In the entries below, find each line with the word "hurt" and pull it out.
══ Study material ══
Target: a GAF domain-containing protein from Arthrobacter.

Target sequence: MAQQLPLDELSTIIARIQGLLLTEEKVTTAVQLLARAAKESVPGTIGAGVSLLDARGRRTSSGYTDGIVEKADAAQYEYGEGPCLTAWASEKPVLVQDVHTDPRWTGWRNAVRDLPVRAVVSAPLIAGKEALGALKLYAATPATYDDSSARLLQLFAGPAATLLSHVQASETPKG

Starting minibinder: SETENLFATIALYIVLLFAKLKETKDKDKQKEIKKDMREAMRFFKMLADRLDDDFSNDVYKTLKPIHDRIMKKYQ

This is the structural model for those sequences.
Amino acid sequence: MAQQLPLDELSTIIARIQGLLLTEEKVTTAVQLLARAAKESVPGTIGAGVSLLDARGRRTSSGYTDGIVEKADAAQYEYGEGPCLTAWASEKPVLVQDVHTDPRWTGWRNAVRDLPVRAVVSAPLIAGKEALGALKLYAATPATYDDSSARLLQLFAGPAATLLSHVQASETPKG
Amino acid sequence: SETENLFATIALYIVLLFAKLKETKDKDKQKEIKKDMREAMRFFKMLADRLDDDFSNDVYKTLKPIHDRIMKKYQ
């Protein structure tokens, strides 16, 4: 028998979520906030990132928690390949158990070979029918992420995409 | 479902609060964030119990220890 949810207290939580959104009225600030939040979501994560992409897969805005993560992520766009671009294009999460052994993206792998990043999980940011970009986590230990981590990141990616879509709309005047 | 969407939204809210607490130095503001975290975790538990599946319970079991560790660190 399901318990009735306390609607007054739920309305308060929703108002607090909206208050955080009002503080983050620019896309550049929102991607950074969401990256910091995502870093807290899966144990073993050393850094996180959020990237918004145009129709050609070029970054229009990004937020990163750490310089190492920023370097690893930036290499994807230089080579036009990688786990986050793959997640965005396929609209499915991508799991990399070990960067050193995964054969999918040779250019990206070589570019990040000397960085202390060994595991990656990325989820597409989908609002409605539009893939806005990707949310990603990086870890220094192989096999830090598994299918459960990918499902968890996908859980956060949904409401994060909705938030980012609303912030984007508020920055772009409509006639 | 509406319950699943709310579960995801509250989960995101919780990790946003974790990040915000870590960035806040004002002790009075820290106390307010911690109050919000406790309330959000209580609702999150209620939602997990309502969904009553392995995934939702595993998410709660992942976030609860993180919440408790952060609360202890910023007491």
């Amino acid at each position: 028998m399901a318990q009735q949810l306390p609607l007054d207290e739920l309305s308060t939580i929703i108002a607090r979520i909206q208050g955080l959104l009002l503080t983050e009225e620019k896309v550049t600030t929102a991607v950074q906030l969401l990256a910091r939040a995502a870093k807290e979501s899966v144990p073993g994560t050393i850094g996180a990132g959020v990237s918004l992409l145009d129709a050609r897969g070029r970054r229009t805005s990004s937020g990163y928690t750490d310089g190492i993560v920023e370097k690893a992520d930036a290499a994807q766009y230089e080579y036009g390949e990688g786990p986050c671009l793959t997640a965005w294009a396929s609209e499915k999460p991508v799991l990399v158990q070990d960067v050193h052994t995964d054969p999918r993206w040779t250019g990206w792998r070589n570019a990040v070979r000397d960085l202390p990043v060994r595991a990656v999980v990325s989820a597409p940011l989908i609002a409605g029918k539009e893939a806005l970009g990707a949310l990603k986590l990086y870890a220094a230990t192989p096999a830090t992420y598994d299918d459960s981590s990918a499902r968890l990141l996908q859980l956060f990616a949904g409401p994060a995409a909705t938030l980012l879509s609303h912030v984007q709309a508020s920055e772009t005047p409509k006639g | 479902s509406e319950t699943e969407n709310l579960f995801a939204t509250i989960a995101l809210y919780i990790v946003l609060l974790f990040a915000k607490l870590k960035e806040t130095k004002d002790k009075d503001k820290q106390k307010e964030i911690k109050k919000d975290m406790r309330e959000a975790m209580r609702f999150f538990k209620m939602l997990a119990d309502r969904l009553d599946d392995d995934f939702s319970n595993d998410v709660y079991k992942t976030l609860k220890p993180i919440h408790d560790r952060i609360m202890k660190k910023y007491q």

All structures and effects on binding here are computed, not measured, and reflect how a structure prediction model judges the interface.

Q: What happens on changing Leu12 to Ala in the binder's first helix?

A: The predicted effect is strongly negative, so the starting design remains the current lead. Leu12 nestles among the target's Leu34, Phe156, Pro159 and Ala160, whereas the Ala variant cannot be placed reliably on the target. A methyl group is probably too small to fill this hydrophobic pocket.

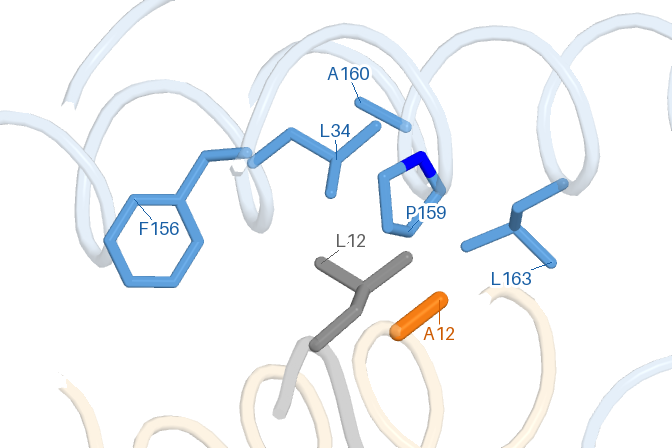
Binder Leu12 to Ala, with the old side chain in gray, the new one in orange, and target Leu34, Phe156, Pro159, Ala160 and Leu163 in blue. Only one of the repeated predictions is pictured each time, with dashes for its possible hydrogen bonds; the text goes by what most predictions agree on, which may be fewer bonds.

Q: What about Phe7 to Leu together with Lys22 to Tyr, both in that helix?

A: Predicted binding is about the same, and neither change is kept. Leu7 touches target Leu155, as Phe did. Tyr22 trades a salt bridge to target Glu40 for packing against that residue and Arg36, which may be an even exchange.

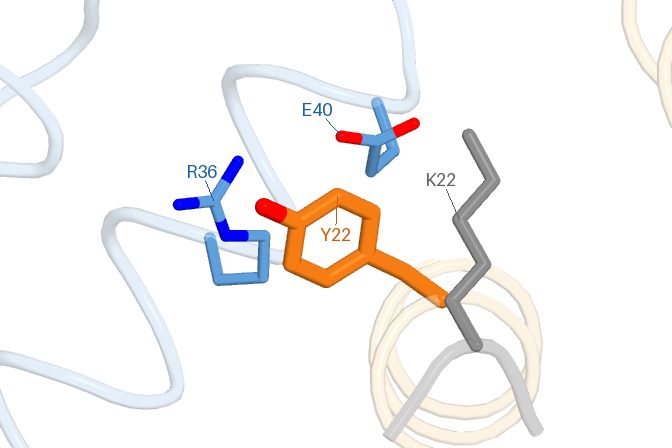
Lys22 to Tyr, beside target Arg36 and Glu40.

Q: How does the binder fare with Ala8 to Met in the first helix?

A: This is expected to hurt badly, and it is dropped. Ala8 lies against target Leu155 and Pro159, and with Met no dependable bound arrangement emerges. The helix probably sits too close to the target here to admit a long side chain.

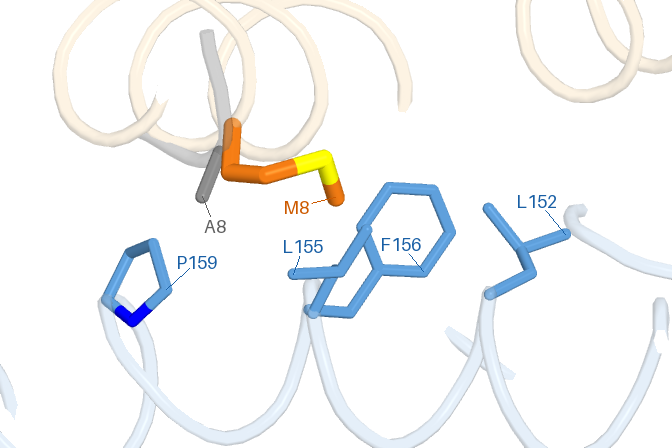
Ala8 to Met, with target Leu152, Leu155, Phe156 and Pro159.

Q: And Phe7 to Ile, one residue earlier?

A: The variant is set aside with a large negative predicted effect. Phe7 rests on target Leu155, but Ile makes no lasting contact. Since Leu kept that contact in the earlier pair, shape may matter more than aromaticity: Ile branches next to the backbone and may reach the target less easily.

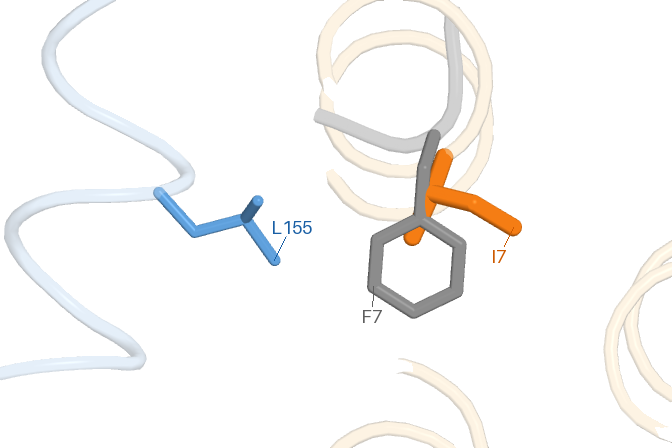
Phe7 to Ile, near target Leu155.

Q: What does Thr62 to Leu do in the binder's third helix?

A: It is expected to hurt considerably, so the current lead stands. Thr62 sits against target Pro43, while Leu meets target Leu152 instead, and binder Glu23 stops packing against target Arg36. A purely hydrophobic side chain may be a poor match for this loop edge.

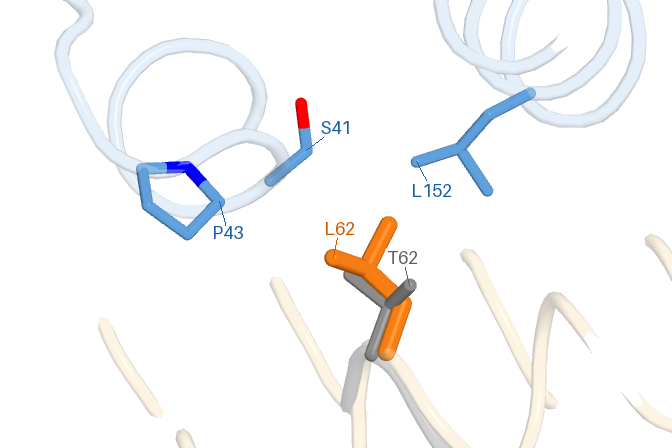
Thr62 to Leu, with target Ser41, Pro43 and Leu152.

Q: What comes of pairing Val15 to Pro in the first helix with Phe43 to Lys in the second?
═══
Response area:
A: This is expected to hurt badly, and it is dropped. Ala8 lies against target Leu155 and Pro159, and with Met no dependable bound arrangement emerges. The helix probably sits too close to the target here to admit a long side chain.
A: It is expected to hurt considerably, so the current lead stands. Thr62 sits against target Pro43, while Leu meets target Leu152 instead, and binder Glu23 stops packing against target Arg36. A purely hydrophobic side chain may be a poor match for this loop edge.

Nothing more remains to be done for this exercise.